# Solving simple mass-spring ODE system

Been a long time since I've solved ODE's analytically, and having trouble solving this simple system:

\begin{align} \frac{dx}{dt} &= v \\ \frac{dv}{dt} &= -\frac{k}{m}\frac{\ln(x)}{x} \\ x(0) &= x_0, \ v(0) = v_0 \end{align}

My approach:

\begin{align} \frac{dv}{dt} &= \frac{dv}{dx}\frac{dx}{dt} \quad \quad \text{chain rule} \\ \implies \frac{dv}{dt} &= v\frac{dv}{dx} \quad \quad \text{definition of dx/dt} \\ \implies v\frac{dv}{dx} &= -\frac{k}{m}\frac{\ln(x)}{x} \quad \quad \text{definition of dv/dt} \\ \implies v dv &= -\frac{k}{m} \frac{\ln(x)}{x}dx \quad \quad \text{multiply each side by dx} \\ \implies \int vdv &= -\frac{k}{m} \int \frac{\ln(x)}{x} dx \quad \quad \text{integrate each side} \\ \implies \frac{v^2}{2} &= -\frac{k}{m} \frac{\ln^2(x)}{2} + C \quad \quad \text{result of integral} \\ \implies v &= \pm \sqrt{-\frac{k}{m} \ln^2(x)} + C \quad \quad \text{multiply each side by 2, take square root of each side} \end{align}

The result clearly isn't right as the velocity is complex for all (real) displacements.

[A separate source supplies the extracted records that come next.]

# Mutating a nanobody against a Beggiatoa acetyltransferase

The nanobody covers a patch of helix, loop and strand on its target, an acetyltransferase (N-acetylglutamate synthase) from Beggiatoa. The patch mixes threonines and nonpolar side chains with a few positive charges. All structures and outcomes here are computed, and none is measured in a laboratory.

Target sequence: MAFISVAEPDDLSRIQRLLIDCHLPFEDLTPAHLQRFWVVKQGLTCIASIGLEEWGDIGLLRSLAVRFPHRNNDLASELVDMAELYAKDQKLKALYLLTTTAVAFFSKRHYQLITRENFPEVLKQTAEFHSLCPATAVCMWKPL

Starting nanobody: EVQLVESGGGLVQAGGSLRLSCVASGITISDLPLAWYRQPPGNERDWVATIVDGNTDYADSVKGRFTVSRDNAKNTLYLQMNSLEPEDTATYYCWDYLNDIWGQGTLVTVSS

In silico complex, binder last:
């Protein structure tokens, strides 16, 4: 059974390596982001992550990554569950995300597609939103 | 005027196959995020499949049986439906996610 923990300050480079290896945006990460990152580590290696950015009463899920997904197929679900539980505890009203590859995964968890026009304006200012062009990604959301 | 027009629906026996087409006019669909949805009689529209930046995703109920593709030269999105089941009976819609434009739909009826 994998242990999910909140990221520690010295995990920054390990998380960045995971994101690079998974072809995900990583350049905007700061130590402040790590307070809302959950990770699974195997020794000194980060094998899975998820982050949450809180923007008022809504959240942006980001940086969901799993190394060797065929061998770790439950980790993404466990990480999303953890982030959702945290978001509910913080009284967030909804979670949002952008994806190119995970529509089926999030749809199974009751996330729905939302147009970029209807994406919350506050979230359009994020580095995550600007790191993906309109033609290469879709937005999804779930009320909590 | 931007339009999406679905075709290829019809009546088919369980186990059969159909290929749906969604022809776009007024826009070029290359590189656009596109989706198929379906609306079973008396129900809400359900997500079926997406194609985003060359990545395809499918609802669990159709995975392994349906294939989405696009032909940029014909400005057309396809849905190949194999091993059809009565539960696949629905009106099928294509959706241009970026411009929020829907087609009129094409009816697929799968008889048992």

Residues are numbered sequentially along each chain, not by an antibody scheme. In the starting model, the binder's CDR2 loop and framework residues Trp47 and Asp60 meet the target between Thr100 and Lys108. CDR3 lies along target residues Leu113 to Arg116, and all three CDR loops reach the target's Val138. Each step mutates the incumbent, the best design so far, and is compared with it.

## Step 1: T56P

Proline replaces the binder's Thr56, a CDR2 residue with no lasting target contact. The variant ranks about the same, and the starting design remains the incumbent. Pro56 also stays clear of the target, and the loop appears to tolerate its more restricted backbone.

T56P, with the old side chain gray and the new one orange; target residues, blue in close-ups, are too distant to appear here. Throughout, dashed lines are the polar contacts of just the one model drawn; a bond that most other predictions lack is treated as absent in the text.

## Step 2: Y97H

Also checked by substituting in my numerical solution for $x$ and comparing the $v$ determined above to the numerical solution of $v$. Of course they are quite different.

Anyways, was wondering if anyone could point out where I've gone wrong or give a hint as to a better way to determine $x$ and $v$. Thank you!

• The square root in the line $v = \pm \dots$ should encompass the $+ C$. In which case you get complex solutions iff $C < -\frac{k}{m} \ln^{2} x$. – mattos Nov 15 '17 at 3:51

First of all, I'm not sure how the $+C$ escaped from inside the square root in your solution $$v(x) = \pm \sqrt{C- (k/m) \log^2 x};$$
And in particular $v_0^2 = C - \frac{k}{m}\log^2 x_0,$ so $$v(x) = \pm \sqrt{v_0^2 + (k/m)\left(\log^2 x_0 - \log^2 x\right)}.$$
Now you originally wanted to solve for $x$ and $v$ as a function of time, so you still need to solve $$\frac{dx}{dt} = \pm \sqrt{v_0^2 + (k/m)\left(\log^2 x_0 - \log^2 x\right)};$$ this is a separable ODE but there seems to be slim chance of an analytic solution.